An exact copy of every record below is needed, with the pictures left out.

### Material supplied

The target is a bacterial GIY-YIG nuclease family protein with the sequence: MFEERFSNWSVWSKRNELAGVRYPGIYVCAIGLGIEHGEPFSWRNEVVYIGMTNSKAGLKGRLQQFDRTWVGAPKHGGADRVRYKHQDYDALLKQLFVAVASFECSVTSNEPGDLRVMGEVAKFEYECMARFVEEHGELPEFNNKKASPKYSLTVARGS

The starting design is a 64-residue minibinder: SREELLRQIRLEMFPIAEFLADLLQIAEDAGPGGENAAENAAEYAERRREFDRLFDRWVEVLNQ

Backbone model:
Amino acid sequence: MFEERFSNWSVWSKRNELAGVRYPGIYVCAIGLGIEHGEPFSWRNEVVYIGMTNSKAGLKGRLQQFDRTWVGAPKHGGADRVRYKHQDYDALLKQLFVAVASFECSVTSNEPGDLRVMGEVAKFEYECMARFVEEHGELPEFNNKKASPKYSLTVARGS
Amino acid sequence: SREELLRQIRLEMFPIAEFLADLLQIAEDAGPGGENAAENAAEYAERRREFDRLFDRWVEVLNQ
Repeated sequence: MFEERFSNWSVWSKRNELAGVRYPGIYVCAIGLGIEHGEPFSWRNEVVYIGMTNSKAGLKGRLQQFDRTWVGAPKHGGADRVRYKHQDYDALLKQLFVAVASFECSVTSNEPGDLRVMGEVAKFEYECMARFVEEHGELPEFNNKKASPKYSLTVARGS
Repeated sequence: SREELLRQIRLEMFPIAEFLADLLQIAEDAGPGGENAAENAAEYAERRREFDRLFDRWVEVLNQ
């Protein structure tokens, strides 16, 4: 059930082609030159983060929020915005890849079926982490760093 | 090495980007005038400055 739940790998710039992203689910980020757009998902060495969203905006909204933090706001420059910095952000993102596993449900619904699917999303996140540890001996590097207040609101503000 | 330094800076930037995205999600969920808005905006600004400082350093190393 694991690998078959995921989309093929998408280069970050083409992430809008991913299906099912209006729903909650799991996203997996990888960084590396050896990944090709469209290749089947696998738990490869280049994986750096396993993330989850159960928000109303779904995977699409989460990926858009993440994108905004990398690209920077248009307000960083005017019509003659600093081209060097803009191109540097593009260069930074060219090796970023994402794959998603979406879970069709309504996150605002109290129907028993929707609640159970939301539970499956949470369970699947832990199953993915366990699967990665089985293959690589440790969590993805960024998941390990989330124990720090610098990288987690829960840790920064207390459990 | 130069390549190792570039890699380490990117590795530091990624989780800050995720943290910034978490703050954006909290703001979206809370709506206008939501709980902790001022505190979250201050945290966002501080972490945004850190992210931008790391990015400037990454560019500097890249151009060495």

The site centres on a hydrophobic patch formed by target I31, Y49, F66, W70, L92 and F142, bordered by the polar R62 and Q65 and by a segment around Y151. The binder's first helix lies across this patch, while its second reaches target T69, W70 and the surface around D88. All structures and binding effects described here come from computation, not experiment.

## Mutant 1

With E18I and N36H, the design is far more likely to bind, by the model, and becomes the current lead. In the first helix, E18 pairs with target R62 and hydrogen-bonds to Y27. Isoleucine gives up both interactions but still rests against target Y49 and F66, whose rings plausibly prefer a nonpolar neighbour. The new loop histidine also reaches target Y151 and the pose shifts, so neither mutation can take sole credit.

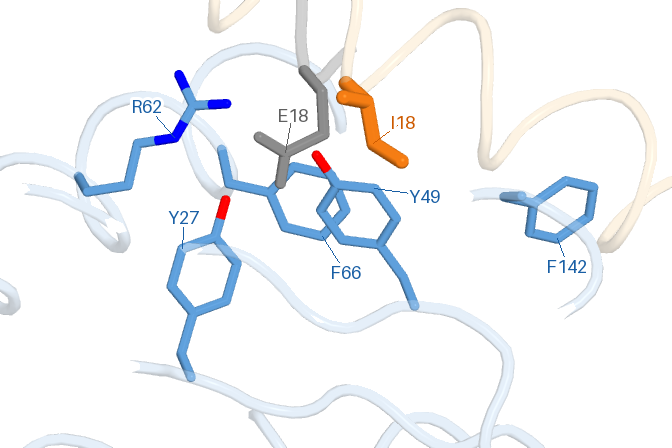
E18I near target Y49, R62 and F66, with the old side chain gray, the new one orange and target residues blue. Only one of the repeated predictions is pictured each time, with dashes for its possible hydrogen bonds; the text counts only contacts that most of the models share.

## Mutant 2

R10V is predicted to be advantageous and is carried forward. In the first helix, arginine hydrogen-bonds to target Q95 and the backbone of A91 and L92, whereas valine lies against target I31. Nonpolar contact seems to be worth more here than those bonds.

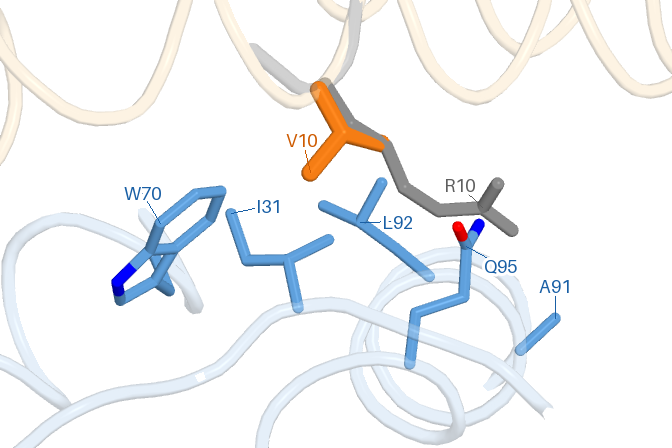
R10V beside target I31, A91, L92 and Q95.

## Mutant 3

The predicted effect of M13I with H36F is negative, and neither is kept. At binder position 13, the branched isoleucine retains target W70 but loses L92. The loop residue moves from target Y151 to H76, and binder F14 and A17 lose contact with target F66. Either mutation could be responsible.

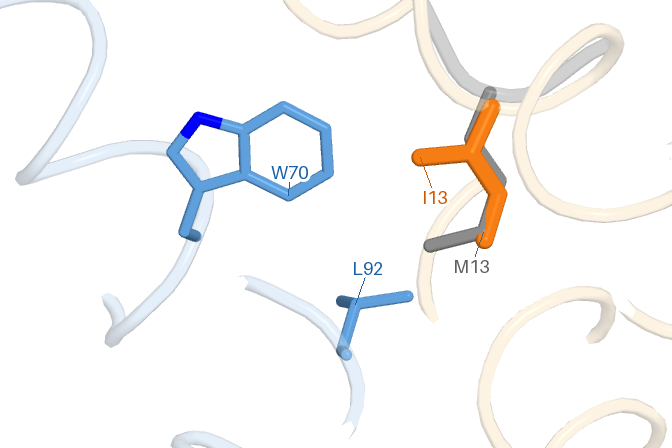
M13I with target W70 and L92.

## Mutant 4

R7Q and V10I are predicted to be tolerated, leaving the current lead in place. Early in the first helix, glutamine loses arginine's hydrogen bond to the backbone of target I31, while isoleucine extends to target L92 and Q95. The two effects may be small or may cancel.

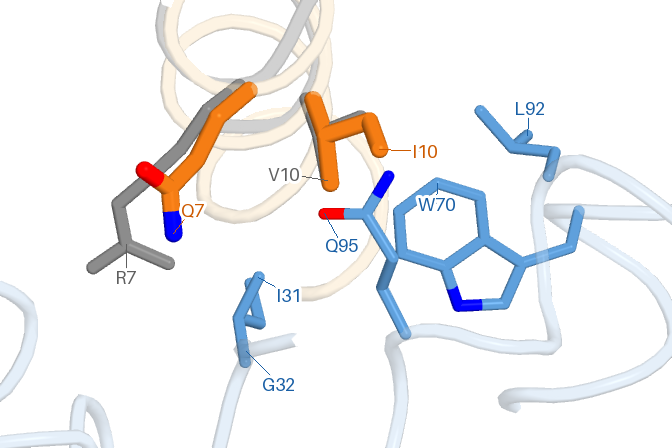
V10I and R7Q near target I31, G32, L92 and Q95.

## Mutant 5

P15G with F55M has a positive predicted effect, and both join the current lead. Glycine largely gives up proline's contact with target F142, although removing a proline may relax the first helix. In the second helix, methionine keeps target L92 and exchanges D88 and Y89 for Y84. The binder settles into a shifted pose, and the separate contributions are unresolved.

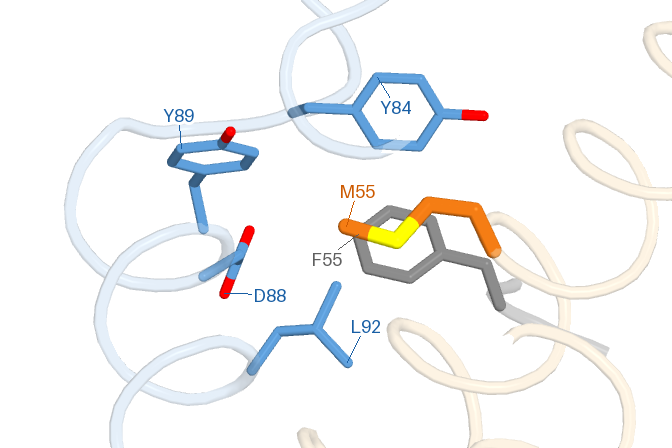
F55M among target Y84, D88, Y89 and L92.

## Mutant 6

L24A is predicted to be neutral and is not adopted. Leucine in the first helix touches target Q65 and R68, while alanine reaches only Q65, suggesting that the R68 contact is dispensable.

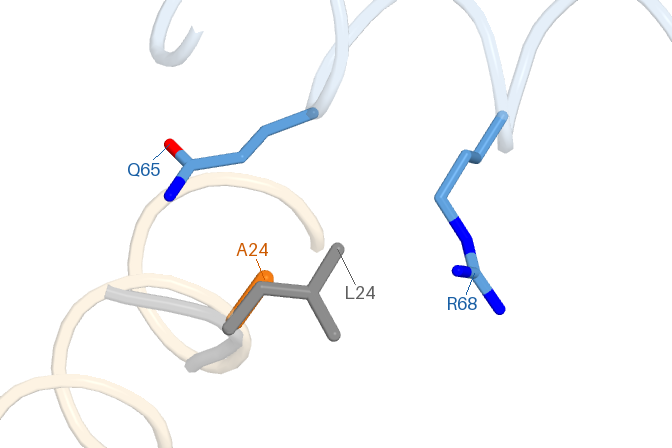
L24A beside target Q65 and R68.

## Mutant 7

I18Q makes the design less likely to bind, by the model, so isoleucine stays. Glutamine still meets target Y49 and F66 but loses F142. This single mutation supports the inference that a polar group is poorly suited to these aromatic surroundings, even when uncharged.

######

▶ [Response for this exercise]:
The target is a bacterial GIY-YIG nuclease family protein with the sequence: MFEERFSNWSVWSKRNELAGVRYPGIYVCAIGLGIEHGEPFSWRNEVVYIGMTNSKAGLKGRLQQFDRTWVGAPKHGGADRVRYKHQDYDALLKQLFVAVASFECSVTSNEPGDLRVMGEVAKFEYECMARFVEEHGELPEFNNKKASPKYSLTVARGS

The starting design is a 64-residue minibinder: SREELLRQIRLEMFPIAEFLADLLQIAEDAGPGGENAAENAAEYAERRREFDRLFDRWVEVLNQ

Backbone model:
Amino acid sequence: MFEERFSNWSVWSKRNELAGVRYPGIYVCAIGLGIEHGEPFSWRNEVVYIGMTNSKAGLKGRLQQFDRTWVGAPKHGGADRVRYKHQDYDALLKQLFVAVASFECSVTSNEPGDLRVMGEVAKFEYECMARFVEEHGELPEFNNKKASPKYSLTVARGS
Amino acid sequence: SREELLRQIRLEMFPIAEFLADLLQIAEDAGPGGENAAENAAEYAERRREFDRLFDRWVEVLNQ
Repeated sequence: MFEERFSNWSVWSKRNELAGVRYPGIYVCAIGLGIEHGEPFSWRNEVVYIGMTNSKAGLKGRLQQFDRTWVGAPKHGGADRVRYKHQDYDALLKQLFVAVASFECSVTSNEPGDLRVMGEVAKFEYECMARFVEEHGELPEFNNKKASPKYSLTVARGS
Repeated sequence: SREELLRQIRLEMFPIAEFLADLLQIAEDAGPGGENAAENAAEYAERRREFDRLFDRWVEVLNQ
């Protein structure tokens, strides 16, 4: 059930082609030159983060929020915005890849079926982490760093 | 090495980007005038400055 739940790998710039992203689910980020757009998902060495969203905006909204933090706001420059910095952000993102596993449900619904699917999303996140540890001996590097207040609101503000 | 330094800076930037995205999600969920808005905006600004400082350093190393 694991690998078959995921989309093929998408280069970050083409992430809008991913299906099912209006729903909650799991996203997996990888960084590396050896990944090709469209290749089947696998738990490869280049994986750096396993993330989850159960928000109303779904995977699409989460990926858009993440994108905004990398690209920077248009307000960083005017019509003659600093081209060097803009191109540097593009260069930074060219090796970023994402794959998603979406879970069709309504996150605002109290129907028993929707609640159970939301539970499956949470369970699947832990199953993915366990699967990665089985293959690589440790969590993805960024998941390990989330124990720090610098990288987690829960840790920064207390459990 | 130069390549190792570039890699380490990117590795530091990624989780800050995720943290910034978490703050954006909290703001979206809370709506206008939501709980902790001022505190979250201050945290966002501080972490945004850190992210931008790391990015400037990454560019500097890249151009060495």

The site centres on a hydrophobic patch formed by target I31, Y49, F66, W70, L92 and F142, bordered by the polar R62 and Q65 and by a segment around Y151. The binder's first helix lies across this patch, while its second reaches target T69, W70 and the surface around D88. All structures and binding effects described here come from computation, not experiment.

## Mutant 1

With E18I and N36H, the design is far more likely to bind, by the model, and becomes the current lead. In the first helix, E18 pairs with target R62 and hydrogen-bonds to Y27. Isoleucine gives up both interactions but still rests against target Y49 and F66, whose rings plausibly prefer a nonpolar neighbour. The new loop histidine also reaches target Y151 and the pose shifts, so neither mutation can take sole credit.

E18I near target Y49, R62 and F66, with the old side chain gray, the new one orange and target residues blue. Only one of the repeated predictions is pictured each time, with dashes for its possible hydrogen bonds; the text counts only contacts that most of the models share.

## Mutant 2

R10V is predicted to be advantageous and is carried forward. In the first helix, arginine hydrogen-bonds to target Q95 and the backbone of A91 and L92, whereas valine lies against target I31. Nonpolar contact seems to be worth more here than those bonds.

R10V beside target I31, A91, L92 and Q95.

## Mutant 3

The predicted effect of M13I with H36F is negative, and neither is kept. At binder position 13, the branched isoleucine retains target W70 but loses L92. The loop residue moves from target Y151 to H76, and binder F14 and A17 lose contact with target F66. Either mutation could be responsible.

M13I with target W70 and L92.

## Mutant 4

R7Q and V10I are predicted to be tolerated, leaving the current lead in place. Early in the first helix, glutamine loses arginine's hydrogen bond to the backbone of target I31, while isoleucine extends to target L92 and Q95. The two effects may be small or may cancel.

V10I and R7Q near target I31, G32, L92 and Q95.

## Mutant 5

P15G with F55M has a positive predicted effect, and both join the current lead. Glycine largely gives up proline's contact with target F142, although removing a proline may relax the first helix. In the second helix, methionine keeps target L92 and exchanges D88 and Y89 for Y84. The binder settles into a shifted pose, and the separate contributions are unresolved.

F55M among target Y84, D88, Y89 and L92.

## Mutant 6

L24A is predicted to be neutral and is not adopted. Leucine in the first helix touches target Q65 and R68, while alanine reaches only Q65, suggesting that the R68 contact is dispensable.

L24A beside target Q65 and R68.

## Mutant 7

I18Q makes the design less likely to bind, by the model, so isoleucine stays. Glutamine still meets target Y49 and F66 but loses F142. This single mutation supports the inference that a polar group is poorly suited to these aromatic surroundings, even when uncharged.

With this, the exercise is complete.